スタートアップバイオベンチャー経営(栄一の独り言)【第11回】

今回からライフサイエンス産業におけるイノベーション推進を国家戦略として進めているシンガポールの事例を研究し、日本のバイオベンチャー育成支援施策の学びとしたいと思います。

1.    シンガポールのスマート国家構想
シンガポール政府は、2014年に「スマート・ネーション」構想を発表し、デジタル技術を活用して国民の生活の質を向上させることを目指しています。
シンガポール保健省(MOH)が掲げる「戦略的国家プロジェクト」として、以下の6つの分野が進められています1
  • 国民デジタル認証(National Digital Identity):国民のオンラインでの身分証明やサービス利用を容易にするシステムです。

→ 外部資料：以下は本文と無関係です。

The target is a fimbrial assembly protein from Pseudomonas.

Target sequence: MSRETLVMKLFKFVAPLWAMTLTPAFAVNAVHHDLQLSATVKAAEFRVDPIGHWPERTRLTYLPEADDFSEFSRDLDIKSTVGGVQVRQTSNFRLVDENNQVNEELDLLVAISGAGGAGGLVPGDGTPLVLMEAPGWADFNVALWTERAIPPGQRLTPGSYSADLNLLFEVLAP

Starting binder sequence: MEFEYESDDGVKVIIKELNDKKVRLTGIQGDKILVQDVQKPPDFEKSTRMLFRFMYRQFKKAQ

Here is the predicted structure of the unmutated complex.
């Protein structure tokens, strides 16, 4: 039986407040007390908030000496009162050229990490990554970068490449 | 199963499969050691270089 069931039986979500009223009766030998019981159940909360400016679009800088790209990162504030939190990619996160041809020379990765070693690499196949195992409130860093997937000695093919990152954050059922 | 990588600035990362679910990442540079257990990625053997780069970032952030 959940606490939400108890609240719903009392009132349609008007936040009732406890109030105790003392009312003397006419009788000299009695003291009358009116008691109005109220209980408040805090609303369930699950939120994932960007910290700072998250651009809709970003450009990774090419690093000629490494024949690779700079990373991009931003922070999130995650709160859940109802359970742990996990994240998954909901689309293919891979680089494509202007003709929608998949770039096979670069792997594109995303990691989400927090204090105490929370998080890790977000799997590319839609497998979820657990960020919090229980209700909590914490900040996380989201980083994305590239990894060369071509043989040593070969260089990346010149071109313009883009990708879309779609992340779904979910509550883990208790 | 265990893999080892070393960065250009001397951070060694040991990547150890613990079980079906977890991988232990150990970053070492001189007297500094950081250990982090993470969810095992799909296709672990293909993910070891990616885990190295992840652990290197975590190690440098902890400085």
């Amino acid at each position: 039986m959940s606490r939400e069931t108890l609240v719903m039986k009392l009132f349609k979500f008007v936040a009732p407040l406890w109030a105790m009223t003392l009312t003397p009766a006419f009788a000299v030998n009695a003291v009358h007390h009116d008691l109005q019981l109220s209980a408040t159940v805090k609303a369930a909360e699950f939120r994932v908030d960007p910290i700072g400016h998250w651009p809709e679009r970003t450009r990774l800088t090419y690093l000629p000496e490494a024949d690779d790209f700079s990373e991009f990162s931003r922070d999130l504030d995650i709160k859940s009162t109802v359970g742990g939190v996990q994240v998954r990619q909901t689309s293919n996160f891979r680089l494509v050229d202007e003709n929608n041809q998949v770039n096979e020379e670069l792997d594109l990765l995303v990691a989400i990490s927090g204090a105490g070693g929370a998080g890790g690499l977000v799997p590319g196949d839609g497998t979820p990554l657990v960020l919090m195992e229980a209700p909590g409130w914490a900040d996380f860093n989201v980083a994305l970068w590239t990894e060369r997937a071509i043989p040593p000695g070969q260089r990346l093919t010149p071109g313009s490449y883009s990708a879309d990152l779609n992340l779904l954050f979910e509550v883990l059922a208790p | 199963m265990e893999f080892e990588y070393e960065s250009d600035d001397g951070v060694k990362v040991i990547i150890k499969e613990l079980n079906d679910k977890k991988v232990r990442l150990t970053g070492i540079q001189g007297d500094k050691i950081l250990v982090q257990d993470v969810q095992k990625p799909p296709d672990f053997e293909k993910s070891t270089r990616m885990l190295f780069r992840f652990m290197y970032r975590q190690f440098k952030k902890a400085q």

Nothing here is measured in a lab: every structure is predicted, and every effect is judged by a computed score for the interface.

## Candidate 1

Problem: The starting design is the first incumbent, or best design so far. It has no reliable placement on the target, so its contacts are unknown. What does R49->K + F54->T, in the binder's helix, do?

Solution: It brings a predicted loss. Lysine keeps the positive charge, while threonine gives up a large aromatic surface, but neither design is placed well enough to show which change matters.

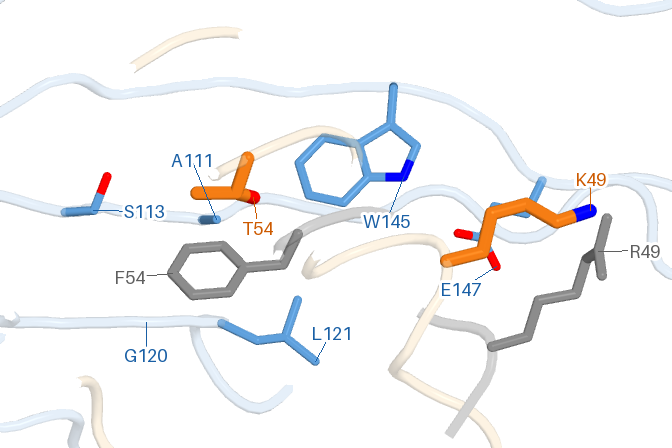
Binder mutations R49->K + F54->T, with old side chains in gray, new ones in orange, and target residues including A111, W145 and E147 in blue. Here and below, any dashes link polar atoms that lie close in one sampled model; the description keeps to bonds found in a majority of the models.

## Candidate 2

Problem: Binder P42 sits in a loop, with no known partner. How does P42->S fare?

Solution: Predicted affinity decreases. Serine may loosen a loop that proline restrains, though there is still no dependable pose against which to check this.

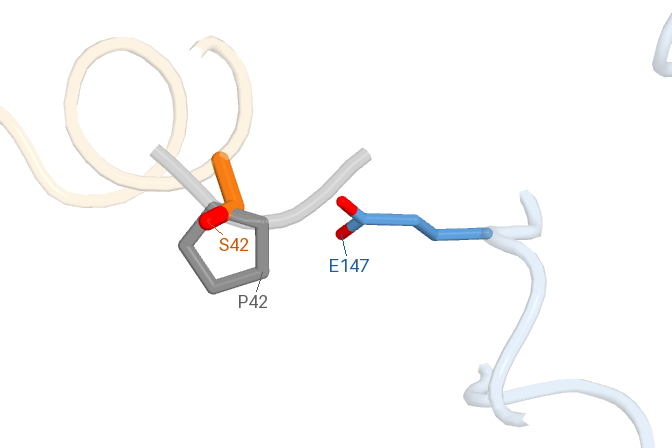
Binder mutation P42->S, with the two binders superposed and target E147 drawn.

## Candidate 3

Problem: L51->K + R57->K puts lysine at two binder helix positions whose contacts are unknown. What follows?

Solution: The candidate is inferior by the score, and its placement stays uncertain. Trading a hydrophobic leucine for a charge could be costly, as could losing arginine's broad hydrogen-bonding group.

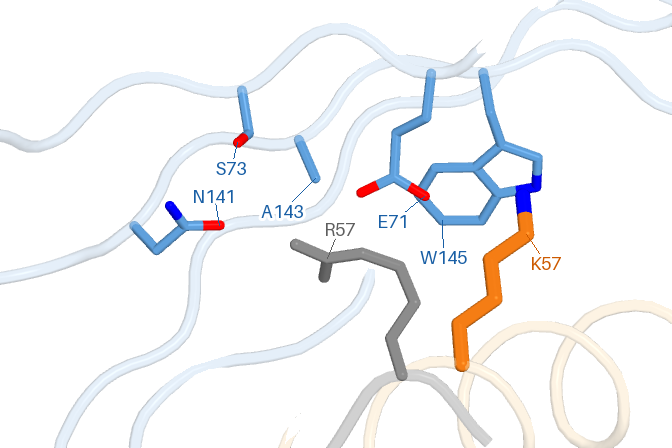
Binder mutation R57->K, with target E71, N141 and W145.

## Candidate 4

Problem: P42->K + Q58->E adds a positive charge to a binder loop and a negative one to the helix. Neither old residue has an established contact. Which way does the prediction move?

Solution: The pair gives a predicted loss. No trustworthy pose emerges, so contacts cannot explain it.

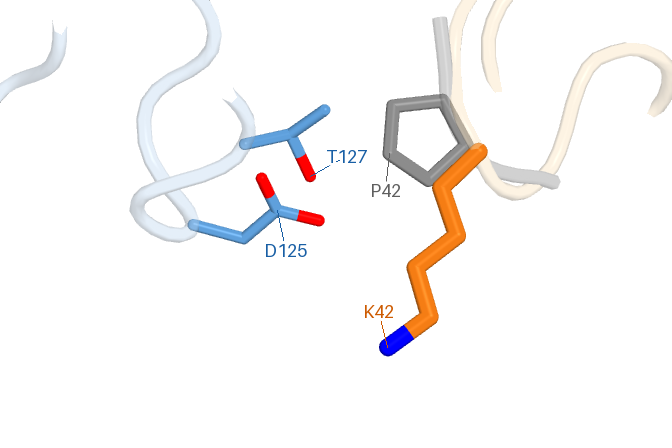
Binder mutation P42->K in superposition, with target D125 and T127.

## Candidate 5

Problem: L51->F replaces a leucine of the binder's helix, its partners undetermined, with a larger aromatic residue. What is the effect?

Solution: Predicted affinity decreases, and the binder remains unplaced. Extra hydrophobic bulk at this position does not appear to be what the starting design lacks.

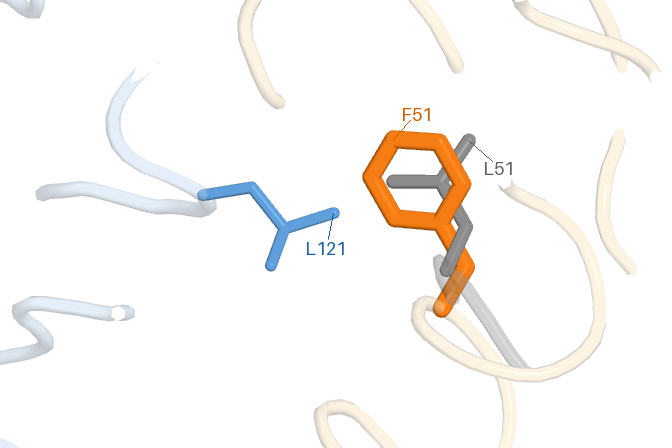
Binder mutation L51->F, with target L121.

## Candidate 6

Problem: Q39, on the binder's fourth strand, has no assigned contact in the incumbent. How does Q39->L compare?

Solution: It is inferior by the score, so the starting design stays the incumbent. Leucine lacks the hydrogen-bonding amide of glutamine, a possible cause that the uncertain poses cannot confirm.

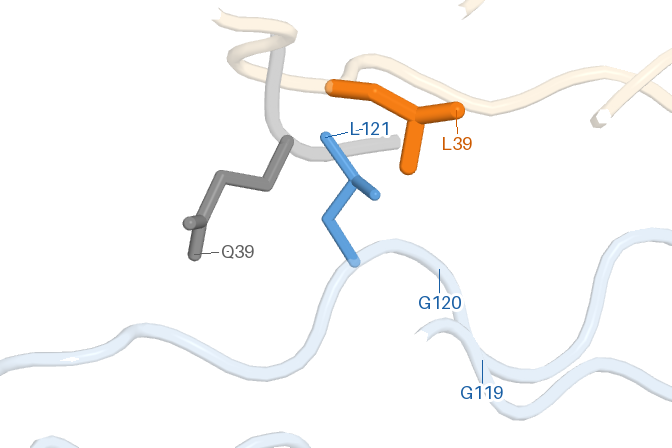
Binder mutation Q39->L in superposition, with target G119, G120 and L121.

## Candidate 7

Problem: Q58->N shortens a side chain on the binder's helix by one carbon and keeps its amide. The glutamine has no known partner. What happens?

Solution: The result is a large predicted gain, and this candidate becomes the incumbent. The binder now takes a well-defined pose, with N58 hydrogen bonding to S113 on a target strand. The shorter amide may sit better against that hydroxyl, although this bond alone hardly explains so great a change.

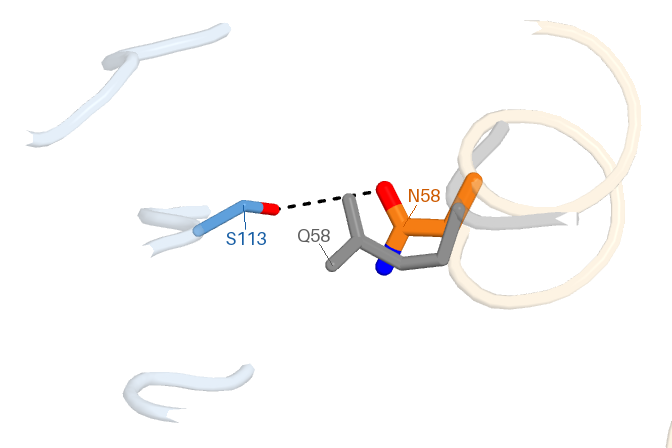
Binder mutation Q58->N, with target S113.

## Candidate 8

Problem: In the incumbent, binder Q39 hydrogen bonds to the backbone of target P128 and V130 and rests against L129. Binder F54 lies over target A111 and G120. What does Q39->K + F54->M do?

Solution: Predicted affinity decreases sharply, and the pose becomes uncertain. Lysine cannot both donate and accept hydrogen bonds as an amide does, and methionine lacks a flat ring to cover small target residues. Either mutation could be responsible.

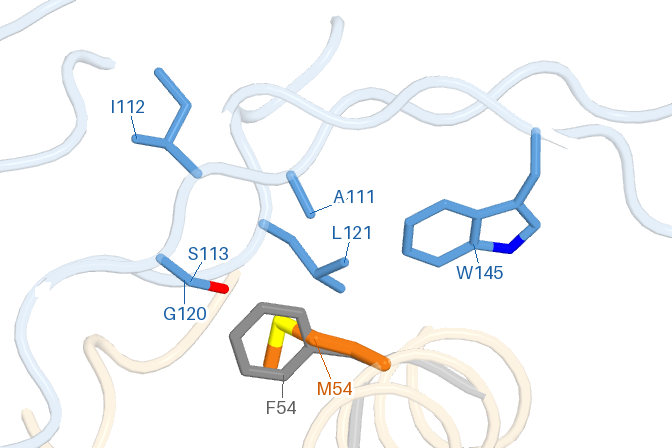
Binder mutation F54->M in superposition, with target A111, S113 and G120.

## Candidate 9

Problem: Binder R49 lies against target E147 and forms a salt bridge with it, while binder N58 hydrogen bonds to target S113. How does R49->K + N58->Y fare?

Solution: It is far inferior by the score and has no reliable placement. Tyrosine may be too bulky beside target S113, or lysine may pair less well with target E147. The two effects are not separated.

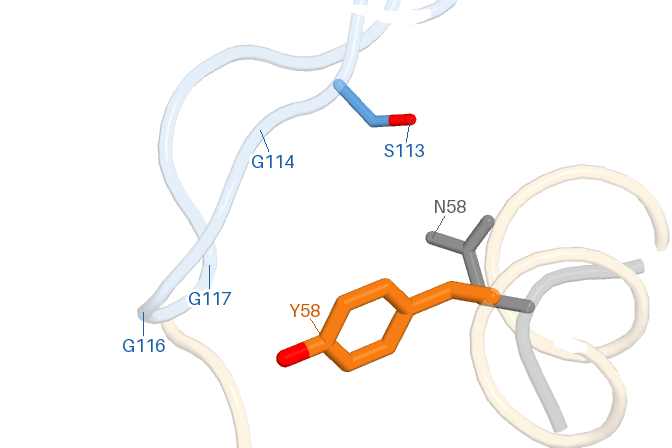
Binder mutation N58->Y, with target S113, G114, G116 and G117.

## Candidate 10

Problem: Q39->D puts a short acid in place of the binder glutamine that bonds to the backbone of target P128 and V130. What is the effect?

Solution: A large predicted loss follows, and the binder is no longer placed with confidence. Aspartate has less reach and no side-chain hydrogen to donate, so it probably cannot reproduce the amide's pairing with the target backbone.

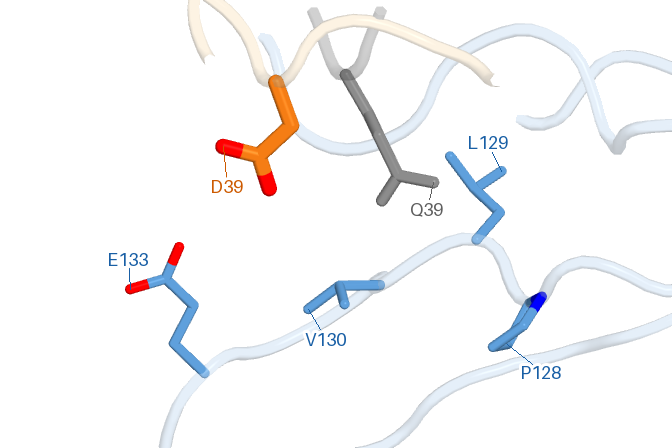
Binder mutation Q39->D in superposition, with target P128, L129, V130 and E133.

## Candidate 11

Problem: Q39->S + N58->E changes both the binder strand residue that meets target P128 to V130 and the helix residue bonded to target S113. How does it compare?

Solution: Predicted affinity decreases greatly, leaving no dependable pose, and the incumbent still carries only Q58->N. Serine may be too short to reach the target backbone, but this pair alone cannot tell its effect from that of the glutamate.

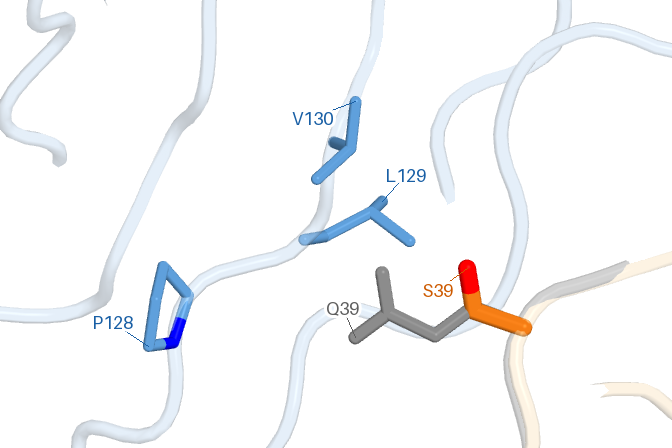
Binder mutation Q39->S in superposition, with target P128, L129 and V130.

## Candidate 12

    医療記録や処方箋などのデジタル化や共有を可能にし、医療サービスの効率化や品質向上に寄与します。また、医療関係者や患者がオンラインで安全にやりとりできるようにします。
  • 電子決済(E-Payments):キャッシュレス社会に向けた電子決済の普及・拡大を目指しています。
  • Smart Nation Sensor Platform:全国規模のセンサーネットワークを構築します。センサーやカメラなどを利用して、人口密度や気温などの環境情報を収集・分析し、感染症や災害などの予防・対策に役立てます。また、健康管理や運動促進などの個人向けサービスも提供します。

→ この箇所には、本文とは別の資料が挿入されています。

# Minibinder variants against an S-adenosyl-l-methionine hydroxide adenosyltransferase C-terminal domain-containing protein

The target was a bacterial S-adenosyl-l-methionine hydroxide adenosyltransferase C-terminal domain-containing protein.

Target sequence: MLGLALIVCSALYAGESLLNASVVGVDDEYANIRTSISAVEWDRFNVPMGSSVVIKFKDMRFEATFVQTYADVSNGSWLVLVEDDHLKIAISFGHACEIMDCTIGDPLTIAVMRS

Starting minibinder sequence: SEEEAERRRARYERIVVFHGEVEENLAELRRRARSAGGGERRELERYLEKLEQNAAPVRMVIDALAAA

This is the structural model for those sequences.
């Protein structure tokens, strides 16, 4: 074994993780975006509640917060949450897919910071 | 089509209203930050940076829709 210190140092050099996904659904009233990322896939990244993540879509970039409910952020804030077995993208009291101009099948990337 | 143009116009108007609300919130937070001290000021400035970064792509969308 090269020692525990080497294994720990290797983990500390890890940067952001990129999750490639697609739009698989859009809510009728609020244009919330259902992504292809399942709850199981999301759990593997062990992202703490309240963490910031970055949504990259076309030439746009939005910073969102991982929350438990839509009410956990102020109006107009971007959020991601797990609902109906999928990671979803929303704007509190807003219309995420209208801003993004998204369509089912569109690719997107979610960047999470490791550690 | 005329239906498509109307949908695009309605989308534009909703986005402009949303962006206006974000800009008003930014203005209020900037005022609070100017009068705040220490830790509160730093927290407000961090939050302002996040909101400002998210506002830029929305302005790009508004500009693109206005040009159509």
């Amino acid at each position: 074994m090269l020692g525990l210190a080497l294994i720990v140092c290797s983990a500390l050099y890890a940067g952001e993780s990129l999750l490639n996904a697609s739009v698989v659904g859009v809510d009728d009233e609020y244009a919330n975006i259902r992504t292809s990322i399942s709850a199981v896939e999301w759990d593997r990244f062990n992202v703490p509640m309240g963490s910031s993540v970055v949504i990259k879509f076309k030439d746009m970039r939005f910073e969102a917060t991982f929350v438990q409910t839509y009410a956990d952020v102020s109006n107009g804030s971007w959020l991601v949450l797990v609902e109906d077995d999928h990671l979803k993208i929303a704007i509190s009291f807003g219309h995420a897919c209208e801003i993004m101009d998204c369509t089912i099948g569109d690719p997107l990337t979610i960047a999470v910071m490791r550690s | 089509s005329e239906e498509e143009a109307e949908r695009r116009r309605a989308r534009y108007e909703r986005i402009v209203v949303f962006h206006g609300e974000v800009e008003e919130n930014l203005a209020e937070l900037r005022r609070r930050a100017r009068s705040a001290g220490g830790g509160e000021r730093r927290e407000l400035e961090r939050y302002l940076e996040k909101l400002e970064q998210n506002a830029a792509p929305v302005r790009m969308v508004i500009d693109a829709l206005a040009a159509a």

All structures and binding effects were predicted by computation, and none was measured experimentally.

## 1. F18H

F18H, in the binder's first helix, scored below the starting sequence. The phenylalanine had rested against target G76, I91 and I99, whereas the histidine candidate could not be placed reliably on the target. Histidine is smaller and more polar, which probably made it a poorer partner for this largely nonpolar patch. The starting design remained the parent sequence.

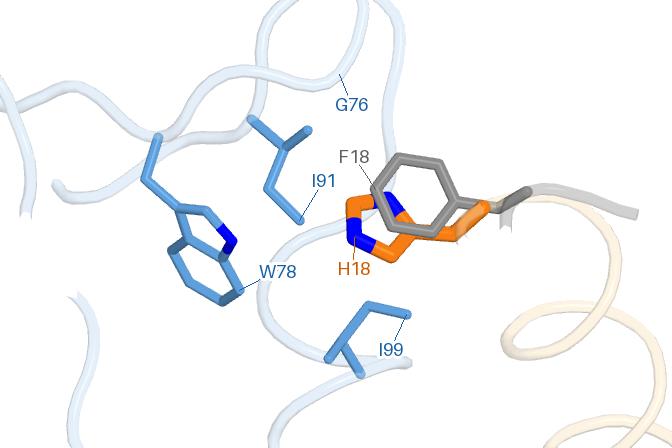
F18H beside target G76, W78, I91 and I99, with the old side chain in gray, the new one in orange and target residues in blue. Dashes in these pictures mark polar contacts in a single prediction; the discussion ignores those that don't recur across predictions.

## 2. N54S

  • Smart Urban Mobility:都市における移動手段(公共交通機関)のスマート化です。
  • Moment of Life:ライフステージに応じた公共サービスを組織横断的に提供します。出産や高齢化などのライフイベントに応じて、必要な公共サービスを一元的に提供するアプリです。例えば、妊娠中や出産後の母子健康管理や予防接種などの情報やサービスを提供します。
  • Common Data Platform:デジタルガバメントの共通基盤を構築します。